ここで、開高健絶賛のツクナレのスープと、鱗のある世界最大の淡水魚、ピラルクーのフライを頼んだ。
ツクナレは、ピーコックバスのことで、ブラックバスやスズキに似ている。
コリアンダーの葉が入ったスープは、香り豊かで絶品。
ピラルクーのフライも、厚みのある味で、敢えてたとえれば濃厚な鯛と平目を合わせた味とでも言おうか。忘れられない逸品だった。

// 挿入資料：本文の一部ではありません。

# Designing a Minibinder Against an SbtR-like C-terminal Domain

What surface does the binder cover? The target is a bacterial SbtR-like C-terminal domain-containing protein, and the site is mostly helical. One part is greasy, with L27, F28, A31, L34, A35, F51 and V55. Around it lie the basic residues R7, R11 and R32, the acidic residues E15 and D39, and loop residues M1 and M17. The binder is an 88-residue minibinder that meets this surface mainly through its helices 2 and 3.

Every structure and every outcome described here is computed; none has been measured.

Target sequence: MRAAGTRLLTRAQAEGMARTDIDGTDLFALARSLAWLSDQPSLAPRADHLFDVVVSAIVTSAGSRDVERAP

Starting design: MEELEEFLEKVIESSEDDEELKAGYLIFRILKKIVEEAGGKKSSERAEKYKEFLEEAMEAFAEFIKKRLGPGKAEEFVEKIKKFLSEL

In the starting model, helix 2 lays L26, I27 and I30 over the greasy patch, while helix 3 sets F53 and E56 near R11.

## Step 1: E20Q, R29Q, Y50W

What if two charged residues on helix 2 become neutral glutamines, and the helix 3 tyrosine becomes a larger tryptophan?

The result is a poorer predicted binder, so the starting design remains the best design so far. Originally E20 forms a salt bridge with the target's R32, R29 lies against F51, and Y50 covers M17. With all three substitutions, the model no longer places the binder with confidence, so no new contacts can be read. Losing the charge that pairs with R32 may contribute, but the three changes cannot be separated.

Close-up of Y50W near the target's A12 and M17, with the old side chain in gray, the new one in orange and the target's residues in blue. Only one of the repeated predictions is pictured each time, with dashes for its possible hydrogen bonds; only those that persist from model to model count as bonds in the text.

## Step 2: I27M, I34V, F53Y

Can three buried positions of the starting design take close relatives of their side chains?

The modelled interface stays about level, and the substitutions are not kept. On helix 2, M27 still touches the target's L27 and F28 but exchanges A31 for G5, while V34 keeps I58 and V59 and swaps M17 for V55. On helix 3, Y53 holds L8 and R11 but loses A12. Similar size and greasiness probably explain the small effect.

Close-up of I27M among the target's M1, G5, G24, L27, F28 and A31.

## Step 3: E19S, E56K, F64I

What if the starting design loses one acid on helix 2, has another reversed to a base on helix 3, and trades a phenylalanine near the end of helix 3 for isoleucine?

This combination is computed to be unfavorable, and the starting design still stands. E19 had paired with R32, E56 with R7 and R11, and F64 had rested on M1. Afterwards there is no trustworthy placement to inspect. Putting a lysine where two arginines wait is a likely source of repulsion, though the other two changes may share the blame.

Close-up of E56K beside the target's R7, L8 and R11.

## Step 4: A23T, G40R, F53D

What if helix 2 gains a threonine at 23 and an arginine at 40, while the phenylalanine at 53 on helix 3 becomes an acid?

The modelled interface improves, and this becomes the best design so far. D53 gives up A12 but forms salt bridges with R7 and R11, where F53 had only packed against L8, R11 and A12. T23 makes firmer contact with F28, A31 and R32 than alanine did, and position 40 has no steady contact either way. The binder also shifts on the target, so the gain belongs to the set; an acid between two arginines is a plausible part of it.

そして、今回の釣りのターゲットとなる魚は、ツクナレ。
ツクナレは、学術的にはシクリット科というカテゴリーに属す、シクラ属の(Cichla属)魚である。学術会でもいまだに、しっかり種別されておらず、混乱を呼んでいる。現在これがこの種であると明確にされているものは2~4種にすぎない。
大河タパジョス河↑
ツクナレは全てのアマゾン流域にいる。そして、タパジョス河の源流には1m程のツクナレアスー(アスーはインディオ語で大きいの意味)がいるとのことで、その源流の湖であるラーゴ・グランジ湖で、ツクナレ釣りにチャレンジした。
すぐ当たりが来た。
なかなかのファイトで、恐ろしい引き込みでラインを信じられないようなスピードで奪い取っていくかと思えば、逆転してボートの下に潜り込む。左に走ったと思った瞬間右に走ってジャンプする。
倒木、流木に巻き込まれないように誘導しながら、僕はバス釣りに使っていた愛用のワームで、40cmくらいのツクナレベルメーリャ(赤)を釣り上げた
ここで、ツクナレに関する物知り問題です。
以下の中で一つだけ間違っているものがあります。
番号でお答えください。
① アマゾン流域では9月~11月が、この釣りのベストシーズン
② 共通する特徴として、尾鰭の付け根の部分に白く縁取られた黒い斑点が一つ存在する。
③ ツクナレソウル、ツクナレアスー、ツクナレアマレーロ、ツクナレワイルドは全て実在する。